The Einstein metadata framework is polymorphic and ensures that data mapping and additions replicate across the lifecycle of the AI process. So that fields within the application are understood in context within the Einstein AI element.
Customers are enthused with the early developments by Salesforce on generative AI. Chip Aubry, CTO of Independence Pet Group, commented, “The way we understand and serve pet owners is quickly evolving, and so are their expectations of us. By embracing Data Cloud, we’re unifying data from across our brands to transform our customer engagement.
“Leveraging this trove of real-time data, we’re poised to harness generative AI to help improve our operations, make smarter business decisions, and deliver highly personalized offerings that truly resonate with our customers.”

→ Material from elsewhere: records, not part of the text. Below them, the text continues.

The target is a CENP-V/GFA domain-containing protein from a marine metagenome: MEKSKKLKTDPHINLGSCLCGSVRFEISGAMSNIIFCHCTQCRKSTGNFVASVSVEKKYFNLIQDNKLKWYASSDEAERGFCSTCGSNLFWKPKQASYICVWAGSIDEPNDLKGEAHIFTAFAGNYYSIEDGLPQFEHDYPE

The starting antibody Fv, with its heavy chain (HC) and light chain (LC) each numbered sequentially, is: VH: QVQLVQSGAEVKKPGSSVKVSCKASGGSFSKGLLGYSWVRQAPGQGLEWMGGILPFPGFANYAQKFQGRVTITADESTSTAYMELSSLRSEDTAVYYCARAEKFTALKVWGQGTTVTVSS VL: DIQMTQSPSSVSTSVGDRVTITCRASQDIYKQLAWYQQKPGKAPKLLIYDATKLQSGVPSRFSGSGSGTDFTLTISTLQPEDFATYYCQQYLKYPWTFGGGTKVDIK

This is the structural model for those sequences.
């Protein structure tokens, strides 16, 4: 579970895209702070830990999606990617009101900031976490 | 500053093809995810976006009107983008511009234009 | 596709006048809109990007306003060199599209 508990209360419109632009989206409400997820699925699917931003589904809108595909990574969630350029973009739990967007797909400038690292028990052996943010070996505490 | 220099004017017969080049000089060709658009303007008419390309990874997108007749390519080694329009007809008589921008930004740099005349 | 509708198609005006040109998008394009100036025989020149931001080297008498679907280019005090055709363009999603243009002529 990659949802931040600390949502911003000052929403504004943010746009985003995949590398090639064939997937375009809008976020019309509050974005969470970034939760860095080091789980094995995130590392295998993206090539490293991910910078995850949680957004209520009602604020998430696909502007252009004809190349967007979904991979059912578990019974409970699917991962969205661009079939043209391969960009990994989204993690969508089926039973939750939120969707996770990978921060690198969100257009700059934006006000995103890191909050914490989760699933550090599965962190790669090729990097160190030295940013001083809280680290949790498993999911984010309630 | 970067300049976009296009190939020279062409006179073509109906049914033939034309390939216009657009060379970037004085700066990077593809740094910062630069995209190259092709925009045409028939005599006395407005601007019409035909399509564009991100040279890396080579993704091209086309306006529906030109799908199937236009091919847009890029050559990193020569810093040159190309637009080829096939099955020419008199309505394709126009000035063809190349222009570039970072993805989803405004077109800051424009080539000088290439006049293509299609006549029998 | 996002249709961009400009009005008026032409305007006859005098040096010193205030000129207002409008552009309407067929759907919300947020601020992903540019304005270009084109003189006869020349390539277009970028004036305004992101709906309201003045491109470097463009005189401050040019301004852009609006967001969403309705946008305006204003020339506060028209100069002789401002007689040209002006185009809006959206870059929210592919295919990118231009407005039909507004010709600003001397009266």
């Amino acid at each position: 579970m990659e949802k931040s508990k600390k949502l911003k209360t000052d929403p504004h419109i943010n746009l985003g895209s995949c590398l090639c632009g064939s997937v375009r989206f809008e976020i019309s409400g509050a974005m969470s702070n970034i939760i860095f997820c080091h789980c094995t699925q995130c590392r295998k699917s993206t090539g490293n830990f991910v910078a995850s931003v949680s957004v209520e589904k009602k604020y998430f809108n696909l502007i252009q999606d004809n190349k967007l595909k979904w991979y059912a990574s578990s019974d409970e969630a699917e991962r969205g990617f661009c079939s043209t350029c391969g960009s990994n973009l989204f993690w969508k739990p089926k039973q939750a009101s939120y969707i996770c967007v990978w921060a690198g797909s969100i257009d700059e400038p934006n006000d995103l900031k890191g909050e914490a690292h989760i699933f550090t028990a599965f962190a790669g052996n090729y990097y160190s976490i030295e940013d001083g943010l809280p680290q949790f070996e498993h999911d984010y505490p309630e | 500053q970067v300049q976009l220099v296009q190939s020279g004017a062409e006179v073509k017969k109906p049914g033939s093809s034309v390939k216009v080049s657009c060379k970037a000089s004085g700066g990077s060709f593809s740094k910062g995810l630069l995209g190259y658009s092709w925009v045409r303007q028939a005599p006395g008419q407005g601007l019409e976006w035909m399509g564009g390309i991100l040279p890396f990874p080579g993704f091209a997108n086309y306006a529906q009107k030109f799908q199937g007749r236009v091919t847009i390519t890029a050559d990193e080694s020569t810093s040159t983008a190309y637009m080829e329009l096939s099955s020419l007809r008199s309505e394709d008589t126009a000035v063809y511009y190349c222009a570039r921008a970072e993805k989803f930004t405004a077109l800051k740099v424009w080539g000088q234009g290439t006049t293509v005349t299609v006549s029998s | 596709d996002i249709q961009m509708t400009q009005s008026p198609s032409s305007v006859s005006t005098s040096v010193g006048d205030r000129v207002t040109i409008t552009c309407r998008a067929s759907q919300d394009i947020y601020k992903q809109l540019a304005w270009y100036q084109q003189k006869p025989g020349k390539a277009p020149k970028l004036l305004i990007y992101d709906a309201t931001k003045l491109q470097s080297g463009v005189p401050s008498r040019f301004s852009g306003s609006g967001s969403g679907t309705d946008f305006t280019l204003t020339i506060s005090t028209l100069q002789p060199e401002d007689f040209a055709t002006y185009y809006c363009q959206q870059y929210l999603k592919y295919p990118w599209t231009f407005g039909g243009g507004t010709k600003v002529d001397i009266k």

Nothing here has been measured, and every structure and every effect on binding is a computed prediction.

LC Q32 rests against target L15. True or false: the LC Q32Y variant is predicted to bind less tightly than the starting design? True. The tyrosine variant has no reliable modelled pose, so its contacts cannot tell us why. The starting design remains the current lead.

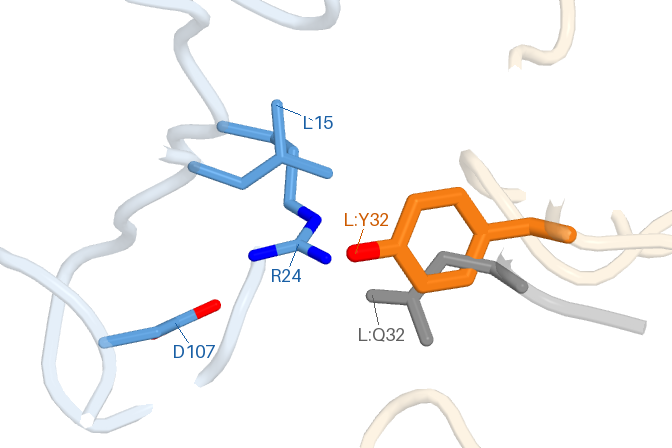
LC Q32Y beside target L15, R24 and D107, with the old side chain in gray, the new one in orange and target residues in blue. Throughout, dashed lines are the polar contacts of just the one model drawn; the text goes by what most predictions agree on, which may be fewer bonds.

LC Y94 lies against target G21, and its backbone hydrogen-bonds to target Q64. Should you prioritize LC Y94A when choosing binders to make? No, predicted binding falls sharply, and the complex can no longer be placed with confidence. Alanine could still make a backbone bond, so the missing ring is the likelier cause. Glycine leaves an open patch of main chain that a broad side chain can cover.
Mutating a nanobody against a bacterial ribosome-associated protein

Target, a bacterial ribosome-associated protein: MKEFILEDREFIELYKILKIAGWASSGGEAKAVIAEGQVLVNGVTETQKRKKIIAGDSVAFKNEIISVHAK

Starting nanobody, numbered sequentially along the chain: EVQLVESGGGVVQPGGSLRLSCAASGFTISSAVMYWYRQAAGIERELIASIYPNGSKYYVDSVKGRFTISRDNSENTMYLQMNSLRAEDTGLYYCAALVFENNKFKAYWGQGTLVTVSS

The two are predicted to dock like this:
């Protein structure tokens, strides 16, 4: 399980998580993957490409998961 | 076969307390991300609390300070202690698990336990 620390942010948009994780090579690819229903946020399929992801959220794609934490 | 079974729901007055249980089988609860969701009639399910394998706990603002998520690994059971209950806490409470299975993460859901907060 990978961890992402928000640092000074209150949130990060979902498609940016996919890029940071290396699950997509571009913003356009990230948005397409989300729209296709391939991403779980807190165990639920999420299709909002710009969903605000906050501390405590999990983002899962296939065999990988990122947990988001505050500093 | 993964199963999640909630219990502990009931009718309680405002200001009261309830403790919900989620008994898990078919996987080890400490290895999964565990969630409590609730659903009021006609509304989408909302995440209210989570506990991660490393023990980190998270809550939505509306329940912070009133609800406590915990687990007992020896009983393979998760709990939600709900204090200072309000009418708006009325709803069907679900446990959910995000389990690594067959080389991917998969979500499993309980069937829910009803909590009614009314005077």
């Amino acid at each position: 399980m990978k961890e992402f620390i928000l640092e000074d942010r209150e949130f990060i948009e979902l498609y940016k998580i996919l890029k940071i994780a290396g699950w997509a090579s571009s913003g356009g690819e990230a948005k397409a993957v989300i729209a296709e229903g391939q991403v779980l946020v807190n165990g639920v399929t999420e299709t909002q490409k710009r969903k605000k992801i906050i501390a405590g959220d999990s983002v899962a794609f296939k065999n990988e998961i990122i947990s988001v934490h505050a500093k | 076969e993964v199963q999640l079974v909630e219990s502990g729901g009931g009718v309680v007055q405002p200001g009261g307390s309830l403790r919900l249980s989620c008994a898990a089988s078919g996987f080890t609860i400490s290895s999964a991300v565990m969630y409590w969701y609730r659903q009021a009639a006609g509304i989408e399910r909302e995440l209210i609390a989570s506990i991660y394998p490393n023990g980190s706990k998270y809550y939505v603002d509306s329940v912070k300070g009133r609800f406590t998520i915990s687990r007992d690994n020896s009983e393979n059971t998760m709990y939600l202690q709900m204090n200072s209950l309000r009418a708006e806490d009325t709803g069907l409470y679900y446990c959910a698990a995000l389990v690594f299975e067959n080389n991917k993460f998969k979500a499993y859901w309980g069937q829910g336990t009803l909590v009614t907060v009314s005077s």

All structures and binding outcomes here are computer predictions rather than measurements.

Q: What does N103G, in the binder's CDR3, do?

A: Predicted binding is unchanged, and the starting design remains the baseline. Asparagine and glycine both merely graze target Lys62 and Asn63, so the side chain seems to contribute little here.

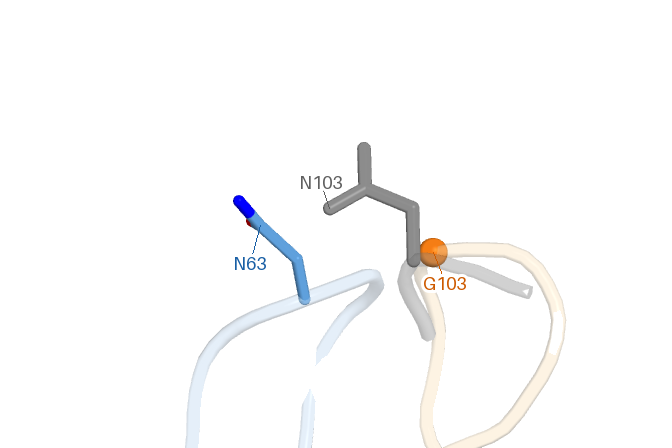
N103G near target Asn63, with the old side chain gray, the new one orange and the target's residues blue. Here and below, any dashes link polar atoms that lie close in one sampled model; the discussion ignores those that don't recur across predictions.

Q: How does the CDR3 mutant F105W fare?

Einstein Copilot is currently in pilot, with no date for general release, and Einstein Copilot Studio will be in pilot in Fall 2023.
Enterprise Times: What does this mean
This was a solid keynote from Salesforce. While there was a nod to the philanthropic initiatives that Salesforce continues to make, it was clearly aimed at Enterprise businesses and aligned with the investors who raised concerns a year ago. Benioff has redirected Salesforce skilfully over the last few months. He reiterated clearly that the company is here to deliver value to customers.
Benioff thanked the customer base for its support over the last year. He offered, as usual, the promise of more to come on AI, the hottest topic in the board room.
Over the last few years, Salesforce has continued to iterate its platform. This is not a completely new platform but an iteration that adds to the foundation, with the trust layer and the customer-facing levels with the Co-Pilot studio. What will be interesting is the take up amongst customers. The appetite for generative AI solutions is strong. Salesforce appears to be putting the power into the hands of business users in a trusted, ethical, and humane way.
The big question is whether customers adopt it and whether Salesforce will be able to monetise this to increase revenue. Or will generative AI become table stakes?